▶ _Exercise_: After locating the line containing "F101H overlaid on", transcribe that line and all following lines exactly, stopping only at the end of the records.
* * *
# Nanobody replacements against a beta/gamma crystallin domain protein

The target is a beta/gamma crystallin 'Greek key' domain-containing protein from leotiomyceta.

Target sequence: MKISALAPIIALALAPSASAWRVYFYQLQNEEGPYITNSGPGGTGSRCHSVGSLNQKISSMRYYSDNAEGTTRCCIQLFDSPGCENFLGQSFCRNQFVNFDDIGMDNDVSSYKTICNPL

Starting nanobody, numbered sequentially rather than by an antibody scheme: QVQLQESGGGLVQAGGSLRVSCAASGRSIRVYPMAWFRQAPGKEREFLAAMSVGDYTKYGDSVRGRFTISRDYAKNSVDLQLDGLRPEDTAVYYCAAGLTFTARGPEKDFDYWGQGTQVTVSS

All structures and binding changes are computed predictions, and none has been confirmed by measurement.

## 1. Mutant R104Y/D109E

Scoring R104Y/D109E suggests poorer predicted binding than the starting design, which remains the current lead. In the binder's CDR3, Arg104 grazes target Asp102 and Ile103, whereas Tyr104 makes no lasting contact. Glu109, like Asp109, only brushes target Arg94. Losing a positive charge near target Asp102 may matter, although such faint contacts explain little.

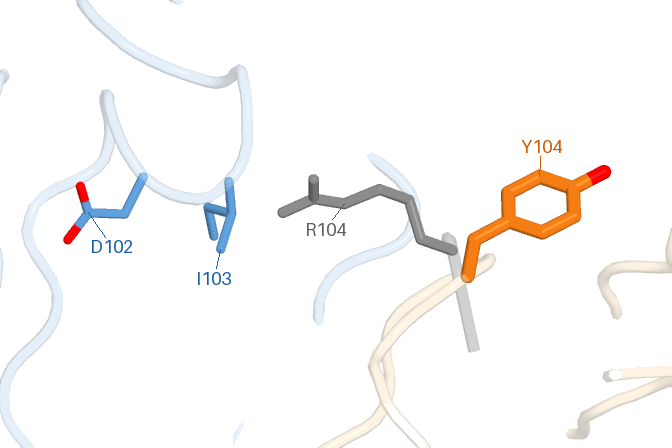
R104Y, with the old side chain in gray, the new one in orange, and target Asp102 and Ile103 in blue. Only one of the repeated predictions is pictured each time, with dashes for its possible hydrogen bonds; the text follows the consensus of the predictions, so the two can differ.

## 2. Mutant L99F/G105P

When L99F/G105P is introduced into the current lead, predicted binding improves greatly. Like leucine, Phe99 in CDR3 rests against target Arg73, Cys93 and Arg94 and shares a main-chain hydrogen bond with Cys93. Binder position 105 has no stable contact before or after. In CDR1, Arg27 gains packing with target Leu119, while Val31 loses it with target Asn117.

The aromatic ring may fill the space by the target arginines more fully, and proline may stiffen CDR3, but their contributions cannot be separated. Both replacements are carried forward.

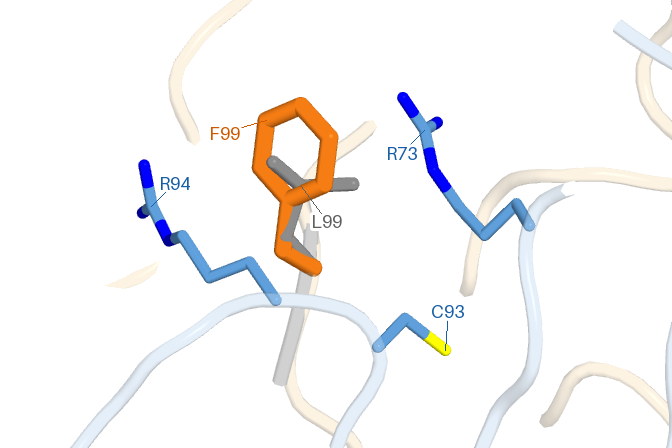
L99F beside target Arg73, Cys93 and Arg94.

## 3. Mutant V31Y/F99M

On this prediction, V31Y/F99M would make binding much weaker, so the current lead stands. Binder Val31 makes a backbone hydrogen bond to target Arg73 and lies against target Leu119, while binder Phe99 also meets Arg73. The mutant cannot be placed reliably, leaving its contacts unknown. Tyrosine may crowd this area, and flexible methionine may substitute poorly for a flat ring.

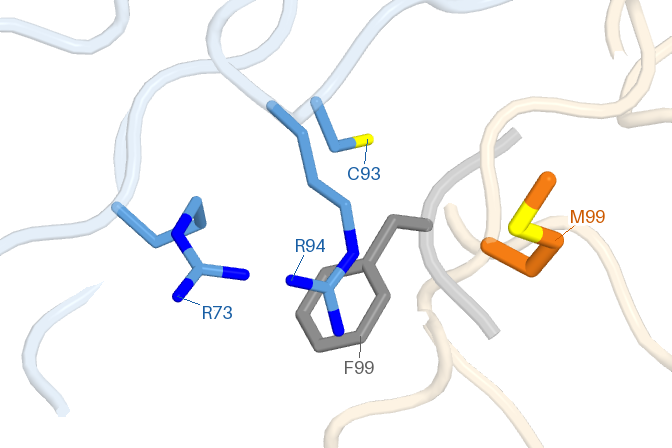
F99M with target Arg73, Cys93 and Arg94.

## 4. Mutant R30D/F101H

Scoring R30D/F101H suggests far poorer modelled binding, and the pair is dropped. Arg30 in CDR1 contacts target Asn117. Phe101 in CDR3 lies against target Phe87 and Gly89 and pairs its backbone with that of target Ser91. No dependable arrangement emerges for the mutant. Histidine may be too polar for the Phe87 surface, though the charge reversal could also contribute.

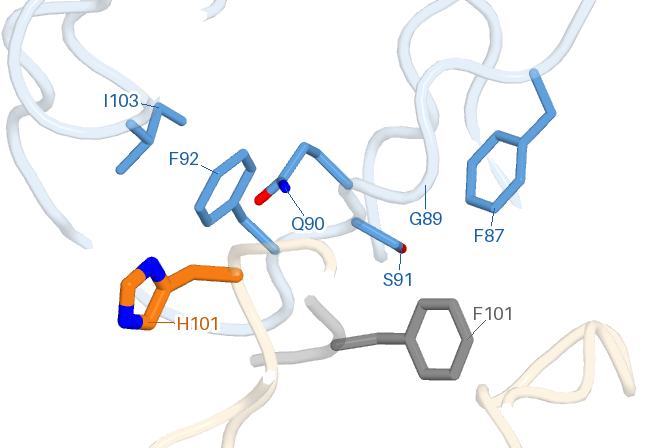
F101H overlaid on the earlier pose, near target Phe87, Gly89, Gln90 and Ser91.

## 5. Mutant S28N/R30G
* * *
▶ _Task output_:
F101H overlaid on the earlier pose, near target Phe87, Gly89, Gln90 and Ser91.

## 5. Mutant S28N/R30G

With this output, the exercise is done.